▶ _Task description_
Please repeat, exactly and without pictures, the lines of the entries below that run from the one containing "Q to G at VL position 27, with" through the one containing "V to P at VL position 94, with".
*** Given entries Section Begins ***
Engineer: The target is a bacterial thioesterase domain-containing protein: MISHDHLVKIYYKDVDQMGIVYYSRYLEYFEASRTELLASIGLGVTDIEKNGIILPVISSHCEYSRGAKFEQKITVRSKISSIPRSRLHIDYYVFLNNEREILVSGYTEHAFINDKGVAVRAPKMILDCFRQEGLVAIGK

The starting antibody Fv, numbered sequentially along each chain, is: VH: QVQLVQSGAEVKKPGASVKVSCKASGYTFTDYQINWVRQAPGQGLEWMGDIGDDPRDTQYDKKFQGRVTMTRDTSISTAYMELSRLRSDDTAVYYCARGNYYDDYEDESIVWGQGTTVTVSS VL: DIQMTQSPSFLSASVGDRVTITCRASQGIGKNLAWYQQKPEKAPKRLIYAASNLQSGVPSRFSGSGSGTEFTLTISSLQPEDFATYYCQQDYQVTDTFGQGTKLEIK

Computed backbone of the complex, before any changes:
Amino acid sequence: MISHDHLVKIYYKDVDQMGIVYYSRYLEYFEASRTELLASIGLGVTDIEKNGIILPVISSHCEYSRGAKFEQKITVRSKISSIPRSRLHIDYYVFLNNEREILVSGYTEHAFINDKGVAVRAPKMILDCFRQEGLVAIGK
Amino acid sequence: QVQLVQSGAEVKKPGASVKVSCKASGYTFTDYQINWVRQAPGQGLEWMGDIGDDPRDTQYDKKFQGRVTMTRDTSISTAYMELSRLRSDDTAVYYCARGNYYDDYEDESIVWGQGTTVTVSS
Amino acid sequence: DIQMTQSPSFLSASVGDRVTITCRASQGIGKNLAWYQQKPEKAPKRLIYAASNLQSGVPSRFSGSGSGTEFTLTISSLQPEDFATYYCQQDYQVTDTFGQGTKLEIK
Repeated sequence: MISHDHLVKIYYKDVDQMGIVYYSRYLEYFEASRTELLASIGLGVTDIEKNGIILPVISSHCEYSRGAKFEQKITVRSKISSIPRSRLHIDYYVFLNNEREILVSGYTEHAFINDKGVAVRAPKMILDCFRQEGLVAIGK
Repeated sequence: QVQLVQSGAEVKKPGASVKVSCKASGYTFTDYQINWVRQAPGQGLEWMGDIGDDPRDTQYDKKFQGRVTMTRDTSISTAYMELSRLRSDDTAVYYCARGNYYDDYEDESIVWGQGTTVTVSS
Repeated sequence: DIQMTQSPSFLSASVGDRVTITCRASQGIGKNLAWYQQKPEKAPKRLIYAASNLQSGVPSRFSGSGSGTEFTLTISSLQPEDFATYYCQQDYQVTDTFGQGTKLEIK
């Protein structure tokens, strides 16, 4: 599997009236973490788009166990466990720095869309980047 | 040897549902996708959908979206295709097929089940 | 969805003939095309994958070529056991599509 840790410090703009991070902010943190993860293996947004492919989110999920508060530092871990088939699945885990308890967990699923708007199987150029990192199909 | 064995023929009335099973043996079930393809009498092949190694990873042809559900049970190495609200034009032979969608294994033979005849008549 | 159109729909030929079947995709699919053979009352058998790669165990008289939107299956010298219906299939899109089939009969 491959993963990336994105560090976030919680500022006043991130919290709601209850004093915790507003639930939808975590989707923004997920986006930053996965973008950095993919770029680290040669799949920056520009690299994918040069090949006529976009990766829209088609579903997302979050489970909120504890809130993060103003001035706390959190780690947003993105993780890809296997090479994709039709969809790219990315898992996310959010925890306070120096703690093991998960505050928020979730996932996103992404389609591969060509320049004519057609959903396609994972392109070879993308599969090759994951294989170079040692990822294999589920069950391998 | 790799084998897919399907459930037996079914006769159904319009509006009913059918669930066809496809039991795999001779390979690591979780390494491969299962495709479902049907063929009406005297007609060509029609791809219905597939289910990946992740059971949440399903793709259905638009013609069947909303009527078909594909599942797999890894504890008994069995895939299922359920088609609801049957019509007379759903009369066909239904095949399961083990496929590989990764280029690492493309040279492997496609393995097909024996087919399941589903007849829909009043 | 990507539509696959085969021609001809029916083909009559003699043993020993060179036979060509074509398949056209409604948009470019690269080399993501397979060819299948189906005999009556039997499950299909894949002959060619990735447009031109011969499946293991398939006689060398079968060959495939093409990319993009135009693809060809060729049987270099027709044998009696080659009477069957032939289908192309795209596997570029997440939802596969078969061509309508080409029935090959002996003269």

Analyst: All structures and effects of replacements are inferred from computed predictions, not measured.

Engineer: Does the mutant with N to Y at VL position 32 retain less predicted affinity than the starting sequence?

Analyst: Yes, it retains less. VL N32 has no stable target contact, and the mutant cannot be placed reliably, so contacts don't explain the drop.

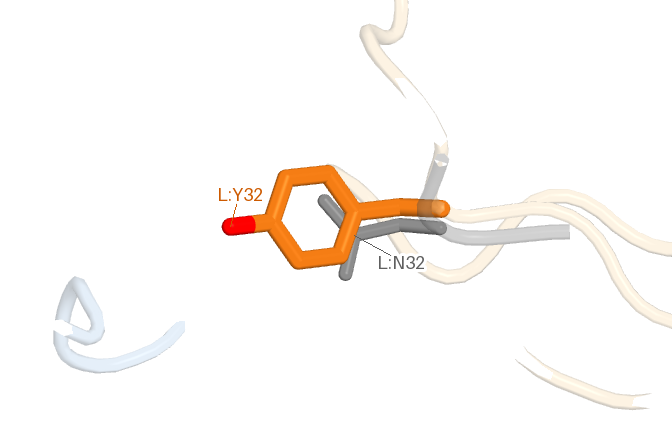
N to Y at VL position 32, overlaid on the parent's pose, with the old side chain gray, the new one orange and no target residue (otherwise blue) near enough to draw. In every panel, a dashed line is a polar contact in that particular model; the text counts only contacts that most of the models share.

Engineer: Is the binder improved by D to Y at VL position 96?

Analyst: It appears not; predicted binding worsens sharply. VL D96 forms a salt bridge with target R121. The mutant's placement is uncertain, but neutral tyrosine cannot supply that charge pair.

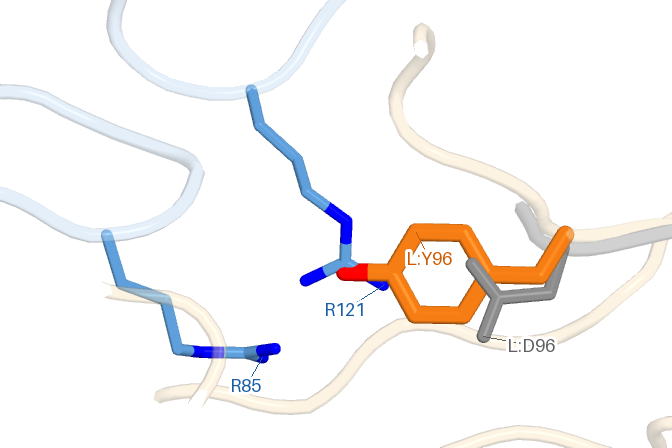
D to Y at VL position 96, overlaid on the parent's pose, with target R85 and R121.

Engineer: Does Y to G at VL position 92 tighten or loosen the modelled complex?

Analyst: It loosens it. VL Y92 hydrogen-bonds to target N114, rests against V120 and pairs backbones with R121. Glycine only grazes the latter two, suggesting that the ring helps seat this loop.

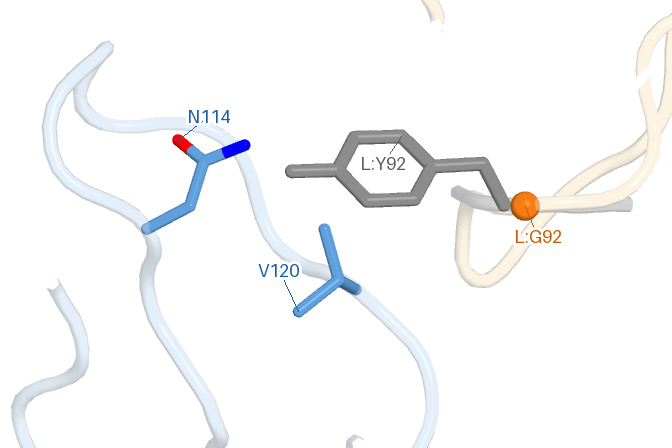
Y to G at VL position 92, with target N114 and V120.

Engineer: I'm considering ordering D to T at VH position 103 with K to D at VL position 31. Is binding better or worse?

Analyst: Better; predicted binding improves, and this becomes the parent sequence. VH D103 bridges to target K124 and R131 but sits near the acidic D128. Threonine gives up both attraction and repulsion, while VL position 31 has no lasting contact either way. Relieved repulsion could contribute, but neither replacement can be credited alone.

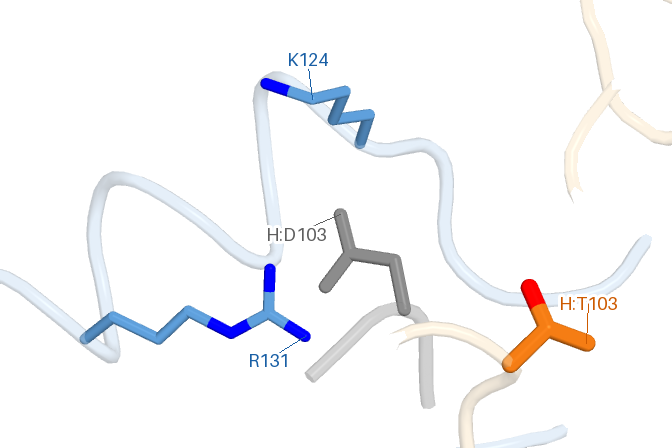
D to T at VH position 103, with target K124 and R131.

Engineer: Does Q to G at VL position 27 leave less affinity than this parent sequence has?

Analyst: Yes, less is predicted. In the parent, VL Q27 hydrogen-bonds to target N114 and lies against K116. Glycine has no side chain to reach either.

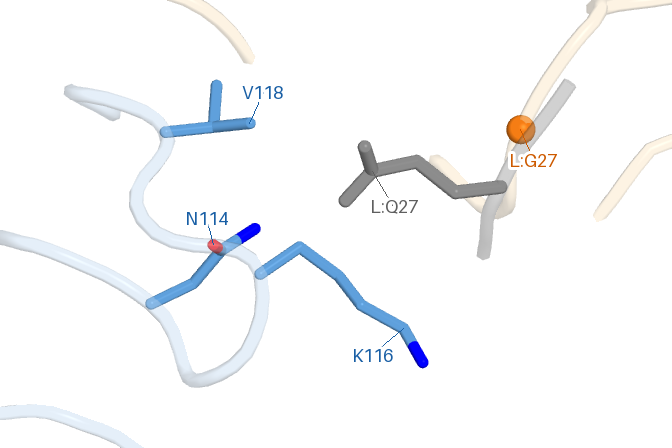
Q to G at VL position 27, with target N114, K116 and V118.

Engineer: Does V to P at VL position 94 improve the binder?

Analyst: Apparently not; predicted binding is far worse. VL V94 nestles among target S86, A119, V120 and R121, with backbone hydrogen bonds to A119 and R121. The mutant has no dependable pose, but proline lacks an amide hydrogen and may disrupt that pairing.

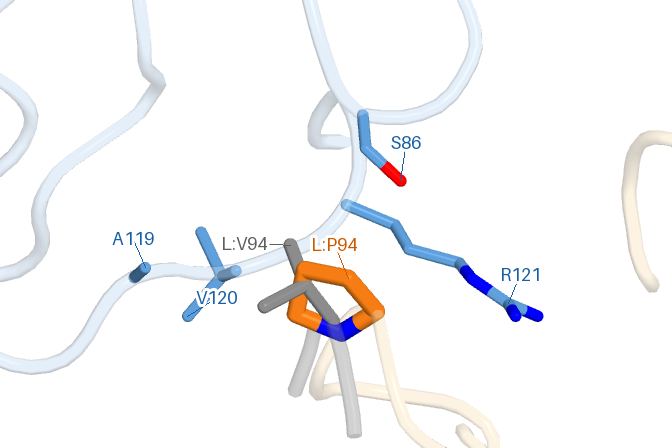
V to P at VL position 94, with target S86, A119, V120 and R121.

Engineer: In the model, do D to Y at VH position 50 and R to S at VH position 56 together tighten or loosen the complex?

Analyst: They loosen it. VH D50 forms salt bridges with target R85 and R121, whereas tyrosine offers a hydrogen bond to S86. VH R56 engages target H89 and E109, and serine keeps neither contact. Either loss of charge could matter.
*** Given entries Section Ends ***
*** Given entries Section Begins ***
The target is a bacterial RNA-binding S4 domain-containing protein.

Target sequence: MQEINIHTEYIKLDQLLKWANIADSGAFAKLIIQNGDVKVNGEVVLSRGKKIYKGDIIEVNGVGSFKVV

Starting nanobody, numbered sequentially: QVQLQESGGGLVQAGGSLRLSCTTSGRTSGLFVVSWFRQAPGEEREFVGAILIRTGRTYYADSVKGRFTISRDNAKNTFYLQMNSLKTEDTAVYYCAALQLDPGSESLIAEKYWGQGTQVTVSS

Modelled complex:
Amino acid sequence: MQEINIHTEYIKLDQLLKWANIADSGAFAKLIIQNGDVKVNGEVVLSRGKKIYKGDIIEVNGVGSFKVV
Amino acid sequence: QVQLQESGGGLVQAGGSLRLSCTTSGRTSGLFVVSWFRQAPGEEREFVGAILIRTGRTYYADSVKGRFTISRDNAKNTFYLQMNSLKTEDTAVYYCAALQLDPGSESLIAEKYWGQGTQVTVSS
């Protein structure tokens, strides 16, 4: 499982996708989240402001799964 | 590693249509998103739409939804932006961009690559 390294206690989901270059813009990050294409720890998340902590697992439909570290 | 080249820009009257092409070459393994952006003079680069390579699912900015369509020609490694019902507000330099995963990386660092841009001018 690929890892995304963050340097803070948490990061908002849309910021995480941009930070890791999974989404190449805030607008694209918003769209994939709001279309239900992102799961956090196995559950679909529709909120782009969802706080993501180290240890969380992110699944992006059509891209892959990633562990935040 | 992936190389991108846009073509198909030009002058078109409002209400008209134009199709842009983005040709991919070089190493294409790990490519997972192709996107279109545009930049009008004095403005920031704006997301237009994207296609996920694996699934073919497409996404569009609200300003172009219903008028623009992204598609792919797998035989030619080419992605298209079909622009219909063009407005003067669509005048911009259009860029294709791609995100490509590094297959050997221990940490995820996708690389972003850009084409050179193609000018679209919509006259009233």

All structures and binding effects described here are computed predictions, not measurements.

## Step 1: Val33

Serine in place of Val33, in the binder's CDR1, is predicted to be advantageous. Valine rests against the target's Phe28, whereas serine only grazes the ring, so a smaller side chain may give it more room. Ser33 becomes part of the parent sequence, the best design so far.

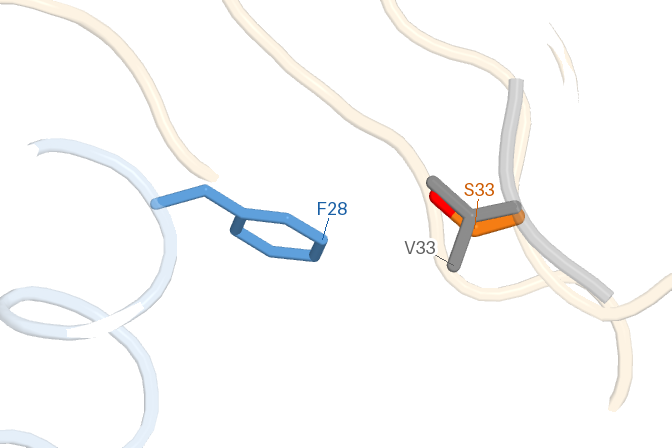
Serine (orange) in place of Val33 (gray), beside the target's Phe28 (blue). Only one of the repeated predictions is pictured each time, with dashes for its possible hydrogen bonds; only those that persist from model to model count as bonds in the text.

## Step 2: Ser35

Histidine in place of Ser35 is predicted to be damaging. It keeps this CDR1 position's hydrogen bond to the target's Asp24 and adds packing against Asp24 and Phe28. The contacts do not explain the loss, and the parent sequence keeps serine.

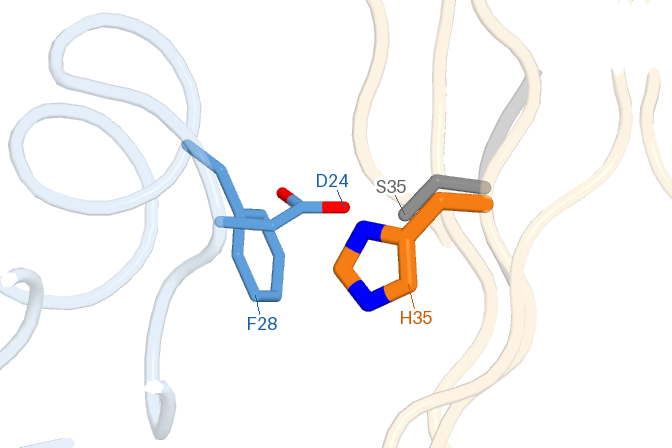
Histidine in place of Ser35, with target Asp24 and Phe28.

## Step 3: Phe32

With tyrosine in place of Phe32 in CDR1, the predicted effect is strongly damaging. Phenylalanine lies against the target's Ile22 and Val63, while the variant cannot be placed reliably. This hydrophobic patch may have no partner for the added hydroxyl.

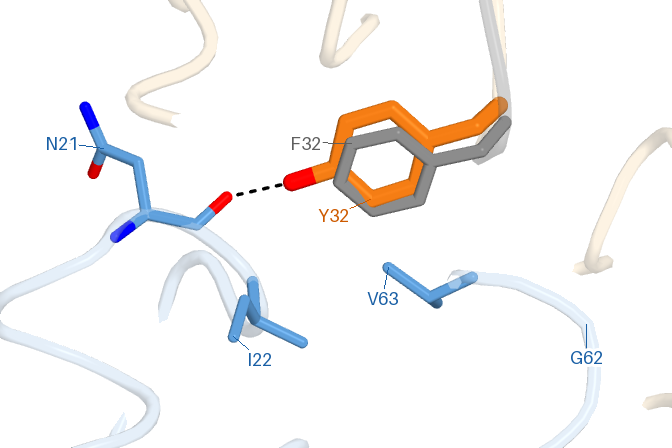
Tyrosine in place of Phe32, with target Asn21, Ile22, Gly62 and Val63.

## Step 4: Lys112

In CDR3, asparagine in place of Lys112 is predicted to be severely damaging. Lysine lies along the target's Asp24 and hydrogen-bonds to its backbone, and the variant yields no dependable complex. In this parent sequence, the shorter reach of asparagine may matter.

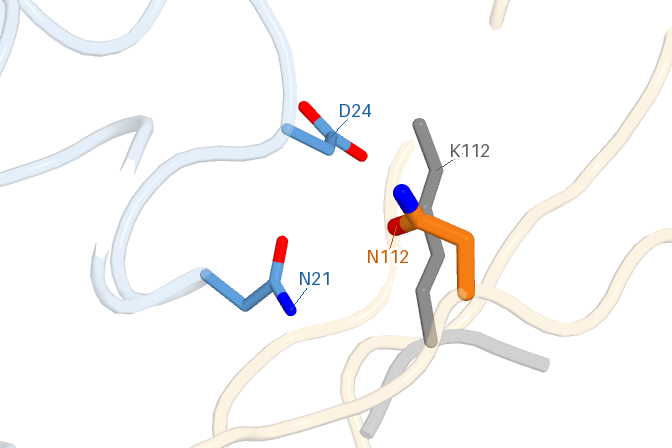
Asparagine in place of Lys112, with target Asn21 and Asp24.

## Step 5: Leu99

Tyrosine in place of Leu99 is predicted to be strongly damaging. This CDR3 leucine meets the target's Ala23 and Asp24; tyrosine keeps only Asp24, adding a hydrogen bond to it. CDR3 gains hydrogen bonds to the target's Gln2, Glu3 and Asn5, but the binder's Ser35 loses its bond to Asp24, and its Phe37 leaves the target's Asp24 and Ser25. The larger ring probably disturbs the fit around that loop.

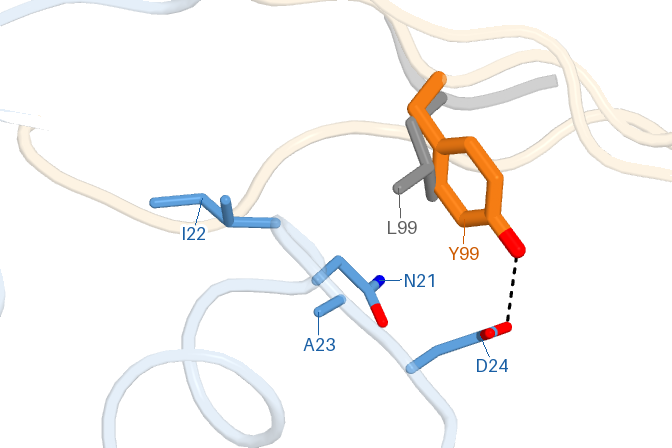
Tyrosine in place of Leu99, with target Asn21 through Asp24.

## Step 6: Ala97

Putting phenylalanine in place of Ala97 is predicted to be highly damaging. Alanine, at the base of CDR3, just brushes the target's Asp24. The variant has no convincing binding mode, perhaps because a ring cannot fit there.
*** Given entries Section Ends ***
*** Given entries Section Begins ***
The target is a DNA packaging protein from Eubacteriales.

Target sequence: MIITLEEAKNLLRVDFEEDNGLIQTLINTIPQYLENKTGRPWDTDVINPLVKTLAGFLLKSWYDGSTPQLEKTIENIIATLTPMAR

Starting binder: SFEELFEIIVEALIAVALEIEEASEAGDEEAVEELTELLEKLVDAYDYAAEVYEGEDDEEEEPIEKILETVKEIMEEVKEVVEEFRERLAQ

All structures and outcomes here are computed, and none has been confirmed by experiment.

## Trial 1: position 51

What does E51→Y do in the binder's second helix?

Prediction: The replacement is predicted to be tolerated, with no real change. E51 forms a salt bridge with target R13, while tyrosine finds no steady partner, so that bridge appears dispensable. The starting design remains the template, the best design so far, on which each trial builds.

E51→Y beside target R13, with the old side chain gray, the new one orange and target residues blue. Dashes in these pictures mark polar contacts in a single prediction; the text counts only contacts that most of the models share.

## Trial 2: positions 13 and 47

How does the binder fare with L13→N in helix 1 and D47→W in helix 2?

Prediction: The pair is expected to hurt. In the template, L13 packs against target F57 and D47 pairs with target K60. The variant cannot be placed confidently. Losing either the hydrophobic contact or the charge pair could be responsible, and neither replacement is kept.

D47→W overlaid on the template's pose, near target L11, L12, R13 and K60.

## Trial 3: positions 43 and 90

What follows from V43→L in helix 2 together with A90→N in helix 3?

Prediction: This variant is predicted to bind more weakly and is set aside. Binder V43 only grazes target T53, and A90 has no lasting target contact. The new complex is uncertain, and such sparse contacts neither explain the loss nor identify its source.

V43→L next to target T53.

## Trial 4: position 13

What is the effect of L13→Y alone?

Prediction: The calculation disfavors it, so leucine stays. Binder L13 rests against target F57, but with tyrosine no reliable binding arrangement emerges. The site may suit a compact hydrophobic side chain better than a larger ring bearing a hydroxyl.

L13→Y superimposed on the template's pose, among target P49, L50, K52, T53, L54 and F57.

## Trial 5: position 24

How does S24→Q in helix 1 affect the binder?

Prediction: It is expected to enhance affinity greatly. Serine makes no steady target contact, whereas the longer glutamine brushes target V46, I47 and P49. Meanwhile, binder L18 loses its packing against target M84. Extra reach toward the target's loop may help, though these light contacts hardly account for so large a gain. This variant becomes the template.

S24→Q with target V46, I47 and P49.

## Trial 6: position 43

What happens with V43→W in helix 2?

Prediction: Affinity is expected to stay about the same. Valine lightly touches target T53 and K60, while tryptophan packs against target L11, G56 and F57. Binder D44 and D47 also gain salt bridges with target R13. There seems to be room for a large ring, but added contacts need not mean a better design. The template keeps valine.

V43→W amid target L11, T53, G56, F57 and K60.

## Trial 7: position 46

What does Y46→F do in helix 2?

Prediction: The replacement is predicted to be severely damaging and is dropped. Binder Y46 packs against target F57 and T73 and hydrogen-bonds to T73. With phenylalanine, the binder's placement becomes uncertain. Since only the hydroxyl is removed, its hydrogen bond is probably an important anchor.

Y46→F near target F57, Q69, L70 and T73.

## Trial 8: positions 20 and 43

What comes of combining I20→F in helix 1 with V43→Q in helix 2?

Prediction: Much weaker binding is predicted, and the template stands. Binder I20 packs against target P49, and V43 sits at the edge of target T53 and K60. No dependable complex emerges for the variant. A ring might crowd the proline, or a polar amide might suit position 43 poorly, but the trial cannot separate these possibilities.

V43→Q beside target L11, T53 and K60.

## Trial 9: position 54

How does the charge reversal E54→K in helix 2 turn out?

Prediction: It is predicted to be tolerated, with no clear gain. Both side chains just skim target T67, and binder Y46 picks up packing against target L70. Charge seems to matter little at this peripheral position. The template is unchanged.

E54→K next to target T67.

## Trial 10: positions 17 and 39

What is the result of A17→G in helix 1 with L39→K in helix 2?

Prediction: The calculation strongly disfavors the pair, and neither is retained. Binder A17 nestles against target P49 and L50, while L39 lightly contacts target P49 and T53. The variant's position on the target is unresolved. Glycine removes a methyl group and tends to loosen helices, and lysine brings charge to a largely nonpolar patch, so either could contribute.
*** Given entries Section Ends ***
▶ _Exercise result_
Q to G at VL position 27, with target N114, K116 and V118.

Engineer: Does V to P at VL position 94 improve the binder?

Analyst: Apparently not; predicted binding is far worse. VL V94 nestles among target S86, A119, V120 and R121, with backbone hydrogen bonds to A119 and R121. The mutant has no dependable pose, but proline lacks an amide hydrogen and may disrupt that pairing.

V to P at VL position 94, with target S86, A119, V120 and R121.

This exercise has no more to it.